* _Input records_:
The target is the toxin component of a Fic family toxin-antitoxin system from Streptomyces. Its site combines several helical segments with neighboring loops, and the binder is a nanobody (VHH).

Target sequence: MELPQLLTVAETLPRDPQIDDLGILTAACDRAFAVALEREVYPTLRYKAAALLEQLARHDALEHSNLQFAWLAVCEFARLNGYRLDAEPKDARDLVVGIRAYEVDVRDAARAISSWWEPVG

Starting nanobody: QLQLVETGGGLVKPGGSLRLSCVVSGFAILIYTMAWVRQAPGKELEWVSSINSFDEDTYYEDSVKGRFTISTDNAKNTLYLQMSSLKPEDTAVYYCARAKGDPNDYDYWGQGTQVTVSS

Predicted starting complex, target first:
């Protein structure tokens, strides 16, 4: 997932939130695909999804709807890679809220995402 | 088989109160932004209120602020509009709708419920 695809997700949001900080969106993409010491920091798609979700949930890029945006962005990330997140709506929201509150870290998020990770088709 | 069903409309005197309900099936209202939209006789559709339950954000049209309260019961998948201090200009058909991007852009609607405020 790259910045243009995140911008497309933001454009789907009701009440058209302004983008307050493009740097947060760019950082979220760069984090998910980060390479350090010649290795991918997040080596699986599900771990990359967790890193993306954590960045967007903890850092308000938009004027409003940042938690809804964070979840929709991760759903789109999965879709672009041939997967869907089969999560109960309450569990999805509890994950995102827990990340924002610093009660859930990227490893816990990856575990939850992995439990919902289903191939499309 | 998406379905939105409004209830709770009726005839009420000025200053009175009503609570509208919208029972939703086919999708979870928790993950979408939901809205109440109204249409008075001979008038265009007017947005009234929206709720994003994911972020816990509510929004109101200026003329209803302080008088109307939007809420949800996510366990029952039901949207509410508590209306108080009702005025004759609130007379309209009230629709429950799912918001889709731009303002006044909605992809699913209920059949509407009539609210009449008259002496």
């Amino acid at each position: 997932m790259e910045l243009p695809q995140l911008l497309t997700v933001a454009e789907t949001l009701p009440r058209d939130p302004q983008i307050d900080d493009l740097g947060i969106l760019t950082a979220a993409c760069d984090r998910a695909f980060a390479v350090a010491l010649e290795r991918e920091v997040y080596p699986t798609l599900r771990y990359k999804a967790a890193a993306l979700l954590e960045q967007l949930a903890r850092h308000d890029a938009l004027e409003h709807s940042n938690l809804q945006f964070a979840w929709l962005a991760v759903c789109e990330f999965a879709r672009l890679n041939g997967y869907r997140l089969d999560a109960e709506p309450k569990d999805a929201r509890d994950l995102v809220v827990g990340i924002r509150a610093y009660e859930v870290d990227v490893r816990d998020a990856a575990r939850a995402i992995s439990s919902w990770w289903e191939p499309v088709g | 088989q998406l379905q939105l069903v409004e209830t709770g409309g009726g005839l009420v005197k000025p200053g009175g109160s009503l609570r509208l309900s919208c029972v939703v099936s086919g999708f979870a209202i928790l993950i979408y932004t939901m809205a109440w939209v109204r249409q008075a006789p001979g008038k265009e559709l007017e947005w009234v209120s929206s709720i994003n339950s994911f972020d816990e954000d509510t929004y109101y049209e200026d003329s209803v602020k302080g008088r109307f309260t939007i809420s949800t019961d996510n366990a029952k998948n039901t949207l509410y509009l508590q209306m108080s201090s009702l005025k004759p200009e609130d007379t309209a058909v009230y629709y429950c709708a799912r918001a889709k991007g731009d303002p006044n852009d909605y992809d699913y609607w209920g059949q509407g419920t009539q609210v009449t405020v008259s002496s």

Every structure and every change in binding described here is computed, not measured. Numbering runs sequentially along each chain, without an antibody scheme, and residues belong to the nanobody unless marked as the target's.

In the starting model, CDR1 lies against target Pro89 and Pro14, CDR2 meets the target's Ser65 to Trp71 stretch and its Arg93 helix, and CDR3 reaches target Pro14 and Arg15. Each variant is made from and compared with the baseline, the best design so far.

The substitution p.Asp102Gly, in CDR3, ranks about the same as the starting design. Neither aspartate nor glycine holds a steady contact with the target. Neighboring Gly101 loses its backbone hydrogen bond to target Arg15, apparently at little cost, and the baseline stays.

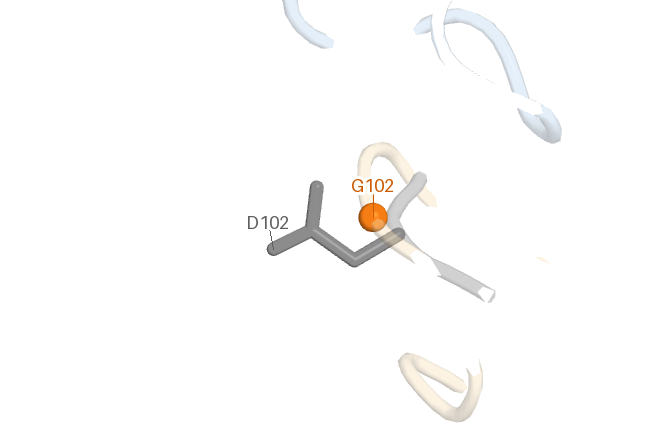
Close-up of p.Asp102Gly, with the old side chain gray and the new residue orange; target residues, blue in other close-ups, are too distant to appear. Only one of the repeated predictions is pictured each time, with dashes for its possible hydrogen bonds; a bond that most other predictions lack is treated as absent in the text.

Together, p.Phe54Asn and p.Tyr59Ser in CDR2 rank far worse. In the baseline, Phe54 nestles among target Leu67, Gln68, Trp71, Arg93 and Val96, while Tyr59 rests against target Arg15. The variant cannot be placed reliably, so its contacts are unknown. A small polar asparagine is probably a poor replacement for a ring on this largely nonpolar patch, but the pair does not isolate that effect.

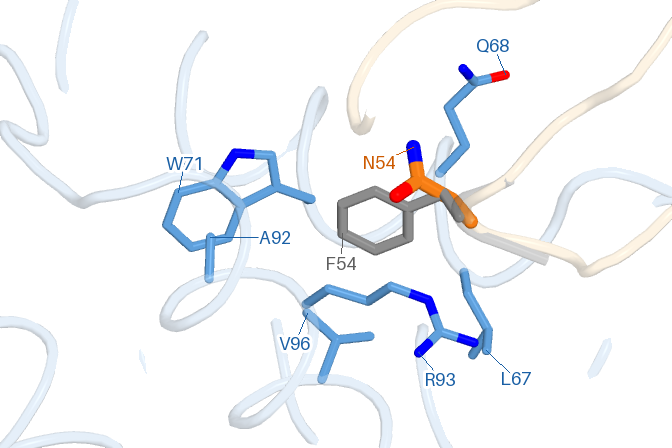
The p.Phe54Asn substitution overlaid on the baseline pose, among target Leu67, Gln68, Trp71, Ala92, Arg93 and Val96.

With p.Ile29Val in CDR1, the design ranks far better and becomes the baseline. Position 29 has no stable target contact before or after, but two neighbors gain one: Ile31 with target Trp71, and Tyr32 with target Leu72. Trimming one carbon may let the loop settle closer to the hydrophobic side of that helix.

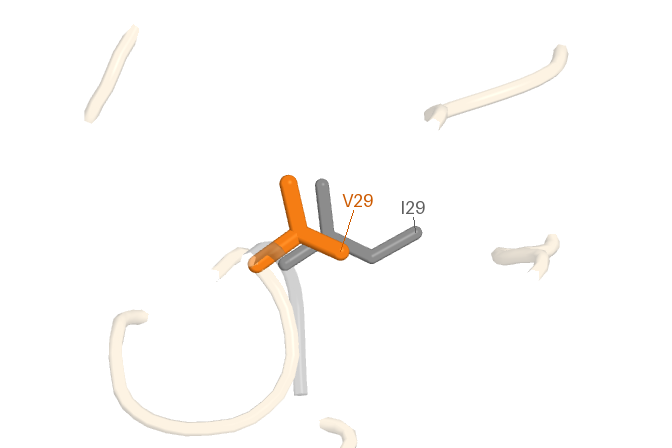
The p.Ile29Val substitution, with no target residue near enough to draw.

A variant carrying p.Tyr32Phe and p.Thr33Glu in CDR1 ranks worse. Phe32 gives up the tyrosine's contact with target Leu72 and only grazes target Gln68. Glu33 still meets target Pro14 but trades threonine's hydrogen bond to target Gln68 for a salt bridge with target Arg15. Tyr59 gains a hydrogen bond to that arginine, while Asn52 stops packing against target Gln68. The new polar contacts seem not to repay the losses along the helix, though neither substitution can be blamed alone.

* _What to work on_:
Only the lines from the first line of the material above through the line that contains "Predicted starting complex, target" should be quoted, each one exactly.

* _Solution to the exercise_:
The target is the toxin component of a Fic family toxin-antitoxin system from Streptomyces. Its site combines several helical segments with neighboring loops, and the binder is a nanobody (VHH).

Target sequence: MELPQLLTVAETLPRDPQIDDLGILTAACDRAFAVALEREVYPTLRYKAAALLEQLARHDALEHSNLQFAWLAVCEFARLNGYRLDAEPKDARDLVVGIRAYEVDVRDAARAISSWWEPVG

Starting nanobody: QLQLVETGGGLVKPGGSLRLSCVVSGFAILIYTMAWVRQAPGKELEWVSSINSFDEDTYYEDSVKGRFTISTDNAKNTLYLQMSSLKPEDTAVYYCARAKGDPNDYDYWGQGTQVTVSS

Predicted starting complex, target first:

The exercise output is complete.